Exercise: Produce a verbatim copy of the data below that contains no pictures.

Records to process:
-.-.-
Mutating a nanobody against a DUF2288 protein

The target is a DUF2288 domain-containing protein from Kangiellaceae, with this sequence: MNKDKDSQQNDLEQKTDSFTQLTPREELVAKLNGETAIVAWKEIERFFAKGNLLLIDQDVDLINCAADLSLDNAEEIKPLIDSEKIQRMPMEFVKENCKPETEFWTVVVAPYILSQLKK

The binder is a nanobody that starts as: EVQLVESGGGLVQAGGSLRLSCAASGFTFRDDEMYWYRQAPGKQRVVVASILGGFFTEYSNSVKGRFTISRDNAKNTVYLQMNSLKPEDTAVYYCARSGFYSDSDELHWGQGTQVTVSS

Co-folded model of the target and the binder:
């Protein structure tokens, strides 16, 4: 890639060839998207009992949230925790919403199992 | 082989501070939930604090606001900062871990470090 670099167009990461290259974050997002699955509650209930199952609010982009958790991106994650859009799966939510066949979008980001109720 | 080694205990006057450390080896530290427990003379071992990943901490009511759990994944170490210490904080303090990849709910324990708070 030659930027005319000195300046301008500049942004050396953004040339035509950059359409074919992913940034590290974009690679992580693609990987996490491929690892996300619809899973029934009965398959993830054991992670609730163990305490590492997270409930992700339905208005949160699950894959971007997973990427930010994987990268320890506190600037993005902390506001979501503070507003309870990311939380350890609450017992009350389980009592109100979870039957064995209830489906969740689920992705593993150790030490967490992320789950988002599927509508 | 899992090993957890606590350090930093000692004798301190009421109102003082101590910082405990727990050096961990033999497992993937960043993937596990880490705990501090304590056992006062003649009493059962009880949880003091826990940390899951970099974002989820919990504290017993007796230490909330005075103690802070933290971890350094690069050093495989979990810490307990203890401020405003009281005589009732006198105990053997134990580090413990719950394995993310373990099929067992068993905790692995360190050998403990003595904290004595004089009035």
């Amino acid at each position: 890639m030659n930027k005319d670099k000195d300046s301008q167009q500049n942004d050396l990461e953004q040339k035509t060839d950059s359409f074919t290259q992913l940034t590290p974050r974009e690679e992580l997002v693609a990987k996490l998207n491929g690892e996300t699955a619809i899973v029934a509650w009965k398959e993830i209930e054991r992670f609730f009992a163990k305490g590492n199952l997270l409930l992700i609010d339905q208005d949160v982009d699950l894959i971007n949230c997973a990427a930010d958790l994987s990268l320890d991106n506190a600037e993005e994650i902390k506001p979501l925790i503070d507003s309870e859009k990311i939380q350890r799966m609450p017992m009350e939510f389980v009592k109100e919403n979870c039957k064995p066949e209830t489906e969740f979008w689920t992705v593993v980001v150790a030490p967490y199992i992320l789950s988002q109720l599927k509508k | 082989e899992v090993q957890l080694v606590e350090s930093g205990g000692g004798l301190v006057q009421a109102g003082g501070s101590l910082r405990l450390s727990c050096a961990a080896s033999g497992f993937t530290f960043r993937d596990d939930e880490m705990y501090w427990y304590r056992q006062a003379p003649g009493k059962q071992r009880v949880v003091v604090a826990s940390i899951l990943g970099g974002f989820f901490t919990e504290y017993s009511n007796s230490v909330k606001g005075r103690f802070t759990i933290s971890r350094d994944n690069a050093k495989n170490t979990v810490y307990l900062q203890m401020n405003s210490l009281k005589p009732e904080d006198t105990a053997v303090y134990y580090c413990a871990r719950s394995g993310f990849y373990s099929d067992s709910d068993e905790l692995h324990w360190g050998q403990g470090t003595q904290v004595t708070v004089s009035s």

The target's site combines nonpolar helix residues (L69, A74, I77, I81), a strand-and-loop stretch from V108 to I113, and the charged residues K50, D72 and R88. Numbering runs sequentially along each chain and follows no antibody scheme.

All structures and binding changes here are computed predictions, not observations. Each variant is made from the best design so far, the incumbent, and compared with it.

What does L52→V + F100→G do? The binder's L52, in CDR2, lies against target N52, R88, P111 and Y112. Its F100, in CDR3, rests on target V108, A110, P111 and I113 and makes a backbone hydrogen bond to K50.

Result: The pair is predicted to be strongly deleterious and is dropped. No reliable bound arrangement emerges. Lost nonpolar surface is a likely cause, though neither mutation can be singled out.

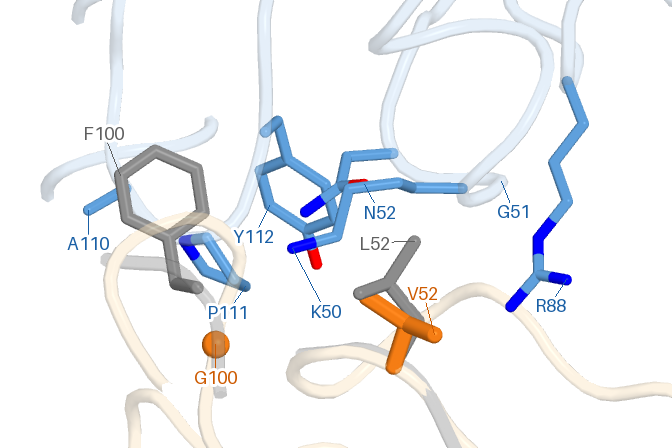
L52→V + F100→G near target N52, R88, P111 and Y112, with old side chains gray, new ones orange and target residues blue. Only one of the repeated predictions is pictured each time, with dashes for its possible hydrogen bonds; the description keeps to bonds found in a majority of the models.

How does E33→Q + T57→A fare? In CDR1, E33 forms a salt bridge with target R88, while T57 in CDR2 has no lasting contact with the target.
-.-.-
Solution to this task:
Mutating a nanobody against a DUF2288 protein

The target is a DUF2288 domain-containing protein from Kangiellaceae, with this sequence: MNKDKDSQQNDLEQKTDSFTQLTPREELVAKLNGETAIVAWKEIERFFAKGNLLLIDQDVDLINCAADLSLDNAEEIKPLIDSEKIQRMPMEFVKENCKPETEFWTVVVAPYILSQLKK

The binder is a nanobody that starts as: EVQLVESGGGLVQAGGSLRLSCAASGFTFRDDEMYWYRQAPGKQRVVVASILGGFFTEYSNSVKGRFTISRDNAKNTVYLQMNSLKPEDTAVYYCARSGFYSDSDELHWGQGTQVTVSS

Co-folded model of the target and the binder:
């Protein structure tokens, strides 16, 4: 890639060839998207009992949230925790919403199992 | 082989501070939930604090606001900062871990470090 670099167009990461290259974050997002699955509650209930199952609010982009958790991106994650859009799966939510066949979008980001109720 | 080694205990006057450390080896530290427990003379071992990943901490009511759990994944170490210490904080303090990849709910324990708070 030659930027005319000195300046301008500049942004050396953004040339035509950059359409074919992913940034590290974009690679992580693609990987996490491929690892996300619809899973029934009965398959993830054991992670609730163990305490590492997270409930992700339905208005949160699950894959971007997973990427930010994987990268320890506190600037993005902390506001979501503070507003309870990311939380350890609450017992009350389980009592109100979870039957064995209830489906969740689920992705593993150790030490967490992320789950988002599927509508 | 899992090993957890606590350090930093000692004798301190009421109102003082101590910082405990727990050096961990033999497992993937960043993937596990880490705990501090304590056992006062003649009493059962009880949880003091826990940390899951970099974002989820919990504290017993007796230490909330005075103690802070933290971890350094690069050093495989979990810490307990203890401020405003009281005589009732006198105990053997134990580090413990719950394995993310373990099929067992068993905790692995360190050998403990003595904290004595004089009035």
């Amino acid at each position: 890639m030659n930027k005319d670099k000195d300046s301008q167009q500049n942004d050396l990461e953004q040339k035509t060839d950059s359409f074919t290259q992913l940034t590290p974050r974009e690679e992580l997002v693609a990987k996490l998207n491929g690892e996300t699955a619809i899973v029934a509650w009965k398959e993830i209930e054991r992670f609730f009992a163990k305490g590492n199952l997270l409930l992700i609010d339905q208005d949160v982009d699950l894959i971007n949230c997973a990427a930010d958790l994987s990268l320890d991106n506190a600037e993005e994650i902390k506001p979501l925790i503070d507003s309870e859009k990311i939380q350890r799966m609450p017992m009350e939510f389980v009592k109100e919403n979870c039957k064995p066949e209830t489906e969740f979008w689920t992705v593993v980001v150790a030490p967490y199992i992320l789950s988002q109720l599927k509508k | 082989e899992v090993q957890l080694v606590e350090s930093g205990g000692g004798l301190v006057q009421a109102g003082g501070s101590l910082r405990l450390s727990c050096a961990a080896s033999g497992f993937t530290f960043r993937d596990d939930e880490m705990y501090w427990y304590r056992q006062a003379p003649g009493k059962q071992r009880v949880v003091v604090a826990s940390i899951l990943g970099g974002f989820f901490t919990e504290y017993s009511n007796s230490v909330k606001g005075r103690f802070t759990i933290s971890r350094d994944n690069a050093k495989n170490t979990v810490y307990l900062q203890m401020n405003s210490l009281k005589p009732e904080d006198t105990a053997v303090y134990y580090c413990a871990r719950s394995g993310f990849y373990s099929d067992s709910d068993e905790l692995h324990w360190g050998q403990g470090t003595q904290v004595t708070v004089s009035s």

The target's site combines nonpolar helix residues (L69, A74, I77, I81), a strand-and-loop stretch from V108 to I113, and the charged residues K50, D72 and R88. Numbering runs sequentially along each chain and follows no antibody scheme.

All structures and binding changes here are computed predictions, not observations. Each variant is made from the best design so far, the incumbent, and compared with it.

What does L52→V + F100→G do? The binder's L52, in CDR2, lies against target N52, R88, P111 and Y112. Its F100, in CDR3, rests on target V108, A110, P111 and I113 and makes a backbone hydrogen bond to K50.

Result: The pair is predicted to be strongly deleterious and is dropped. No reliable bound arrangement emerges. Lost nonpolar surface is a likely cause, though neither mutation can be singled out.

L52→V + F100→G near target N52, R88, P111 and Y112, with old side chains gray, new ones orange and target residues blue. Only one of the repeated predictions is pictured each time, with dashes for its possible hydrogen bonds; the description keeps to bonds found in a majority of the models.

How does E33→Q + T57→A fare? In CDR1, E33 forms a salt bridge with target R88, while T57 in CDR2 has no lasting contact with the target.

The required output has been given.